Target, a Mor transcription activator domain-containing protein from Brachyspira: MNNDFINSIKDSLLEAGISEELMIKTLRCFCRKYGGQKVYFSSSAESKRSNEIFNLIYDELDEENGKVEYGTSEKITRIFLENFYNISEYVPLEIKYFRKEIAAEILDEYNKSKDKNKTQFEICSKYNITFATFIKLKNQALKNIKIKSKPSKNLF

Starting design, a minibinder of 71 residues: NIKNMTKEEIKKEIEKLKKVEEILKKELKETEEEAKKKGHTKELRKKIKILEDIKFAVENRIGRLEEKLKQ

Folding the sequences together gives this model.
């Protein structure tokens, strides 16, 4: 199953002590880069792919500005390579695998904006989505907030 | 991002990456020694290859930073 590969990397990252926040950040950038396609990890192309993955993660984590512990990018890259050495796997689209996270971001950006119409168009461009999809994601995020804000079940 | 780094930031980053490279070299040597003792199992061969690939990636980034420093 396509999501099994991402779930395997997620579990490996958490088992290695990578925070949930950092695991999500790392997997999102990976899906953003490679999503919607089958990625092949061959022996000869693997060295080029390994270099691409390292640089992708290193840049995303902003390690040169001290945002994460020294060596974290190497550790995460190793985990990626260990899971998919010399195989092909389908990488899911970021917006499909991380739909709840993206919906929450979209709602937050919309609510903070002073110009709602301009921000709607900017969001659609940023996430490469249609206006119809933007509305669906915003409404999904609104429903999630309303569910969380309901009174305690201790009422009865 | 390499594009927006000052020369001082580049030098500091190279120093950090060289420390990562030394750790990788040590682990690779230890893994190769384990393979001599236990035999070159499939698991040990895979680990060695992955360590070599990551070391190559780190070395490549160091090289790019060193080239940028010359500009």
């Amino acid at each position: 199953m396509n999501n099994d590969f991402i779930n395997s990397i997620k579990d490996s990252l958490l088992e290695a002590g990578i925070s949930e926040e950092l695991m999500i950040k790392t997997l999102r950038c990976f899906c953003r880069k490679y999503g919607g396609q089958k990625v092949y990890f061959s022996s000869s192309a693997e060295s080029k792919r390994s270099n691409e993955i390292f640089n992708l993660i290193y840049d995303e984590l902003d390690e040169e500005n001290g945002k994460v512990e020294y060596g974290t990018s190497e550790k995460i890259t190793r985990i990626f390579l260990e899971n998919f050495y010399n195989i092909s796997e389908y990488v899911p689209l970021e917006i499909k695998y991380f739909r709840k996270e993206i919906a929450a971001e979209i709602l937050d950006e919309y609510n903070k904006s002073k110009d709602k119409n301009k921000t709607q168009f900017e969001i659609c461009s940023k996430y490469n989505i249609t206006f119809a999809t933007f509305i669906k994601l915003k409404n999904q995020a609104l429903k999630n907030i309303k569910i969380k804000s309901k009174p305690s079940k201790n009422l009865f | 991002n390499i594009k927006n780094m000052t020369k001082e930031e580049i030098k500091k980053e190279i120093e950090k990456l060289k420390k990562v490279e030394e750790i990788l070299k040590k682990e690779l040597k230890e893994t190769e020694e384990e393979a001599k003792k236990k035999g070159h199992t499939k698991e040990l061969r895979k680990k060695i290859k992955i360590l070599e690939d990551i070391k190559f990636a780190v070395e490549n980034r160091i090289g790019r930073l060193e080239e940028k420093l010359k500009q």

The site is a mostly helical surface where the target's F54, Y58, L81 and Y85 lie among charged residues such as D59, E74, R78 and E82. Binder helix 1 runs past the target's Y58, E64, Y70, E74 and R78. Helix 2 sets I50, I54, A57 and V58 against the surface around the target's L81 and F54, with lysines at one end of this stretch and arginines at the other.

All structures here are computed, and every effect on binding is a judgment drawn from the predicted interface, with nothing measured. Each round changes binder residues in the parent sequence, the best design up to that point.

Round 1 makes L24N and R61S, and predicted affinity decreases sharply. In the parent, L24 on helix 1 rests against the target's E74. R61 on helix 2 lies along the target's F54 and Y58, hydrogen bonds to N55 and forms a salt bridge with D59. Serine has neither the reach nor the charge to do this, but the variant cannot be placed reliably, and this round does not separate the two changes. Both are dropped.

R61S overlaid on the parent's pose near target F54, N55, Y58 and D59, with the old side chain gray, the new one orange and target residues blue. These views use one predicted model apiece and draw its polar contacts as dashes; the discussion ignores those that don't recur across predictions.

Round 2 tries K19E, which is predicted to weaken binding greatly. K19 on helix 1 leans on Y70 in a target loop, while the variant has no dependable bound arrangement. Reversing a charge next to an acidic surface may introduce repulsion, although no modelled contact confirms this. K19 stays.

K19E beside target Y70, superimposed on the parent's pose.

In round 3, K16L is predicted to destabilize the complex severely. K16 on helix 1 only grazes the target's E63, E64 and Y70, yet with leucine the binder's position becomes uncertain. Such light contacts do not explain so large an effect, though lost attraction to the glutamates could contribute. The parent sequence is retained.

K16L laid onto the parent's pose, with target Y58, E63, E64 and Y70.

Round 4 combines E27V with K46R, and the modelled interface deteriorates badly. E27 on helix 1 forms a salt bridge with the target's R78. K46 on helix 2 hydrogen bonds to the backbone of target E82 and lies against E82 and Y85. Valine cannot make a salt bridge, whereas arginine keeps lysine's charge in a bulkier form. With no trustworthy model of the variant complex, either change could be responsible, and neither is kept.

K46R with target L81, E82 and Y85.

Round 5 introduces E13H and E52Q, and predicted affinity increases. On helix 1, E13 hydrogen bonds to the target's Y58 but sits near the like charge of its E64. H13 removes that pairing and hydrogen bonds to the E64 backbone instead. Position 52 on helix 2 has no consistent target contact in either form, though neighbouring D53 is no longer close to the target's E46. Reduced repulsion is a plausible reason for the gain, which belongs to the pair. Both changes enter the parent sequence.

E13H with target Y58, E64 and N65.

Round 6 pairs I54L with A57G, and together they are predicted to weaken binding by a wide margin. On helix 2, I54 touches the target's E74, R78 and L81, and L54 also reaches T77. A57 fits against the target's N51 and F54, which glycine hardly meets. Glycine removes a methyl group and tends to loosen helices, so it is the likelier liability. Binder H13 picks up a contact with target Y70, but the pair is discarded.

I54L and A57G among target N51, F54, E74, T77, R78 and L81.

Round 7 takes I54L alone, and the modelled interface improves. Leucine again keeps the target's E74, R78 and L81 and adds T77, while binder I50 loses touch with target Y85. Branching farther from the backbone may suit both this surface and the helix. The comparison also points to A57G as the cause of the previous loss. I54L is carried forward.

§ **Task instructions**
Each line in the entries above, starting at the line with "Round 1 makes" and ending at the line with "Round 4 combines", is to be printed exactly, and only those lines.

§ **Answer to this exercise**
Round 1 makes L24N and R61S, and predicted affinity decreases sharply. In the parent, L24 on helix 1 rests against the target's E74. R61 on helix 2 lies along the target's F54 and Y58, hydrogen bonds to N55 and forms a salt bridge with D59. Serine has neither the reach nor the charge to do this, but the variant cannot be placed reliably, and this round does not separate the two changes. Both are dropped.

R61S overlaid on the parent's pose near target F54, N55, Y58 and D59, with the old side chain gray, the new one orange and target residues blue. These views use one predicted model apiece and draw its polar contacts as dashes; the discussion ignores those that don't recur across predictions.

Round 2 tries K19E, which is predicted to weaken binding greatly. K19 on helix 1 leans on Y70 in a target loop, while the variant has no dependable bound arrangement. Reversing a charge next to an acidic surface may introduce repulsion, although no modelled contact confirms this. K19 stays.

K19E beside target Y70, superimposed on the parent's pose.

In round 3, K16L is predicted to destabilize the complex severely. K16 on helix 1 only grazes the target's E63, E64 and Y70, yet with leucine the binder's position becomes uncertain. Such light contacts do not explain so large an effect, though lost attraction to the glutamates could contribute. The parent sequence is retained.

K16L laid onto the parent's pose, with target Y58, E63, E64 and Y70.

Round 4 combines E27V with K46R, and the modelled interface deteriorates badly. E27 on helix 1 forms a salt bridge with the target's R78. K46 on helix 2 hydrogen bonds to the backbone of target E82 and lies against E82 and Y85. Valine cannot make a salt bridge, whereas arginine keeps lysine's charge in a bulkier form. With no trustworthy model of the variant complex, either change could be responsible, and neither is kept.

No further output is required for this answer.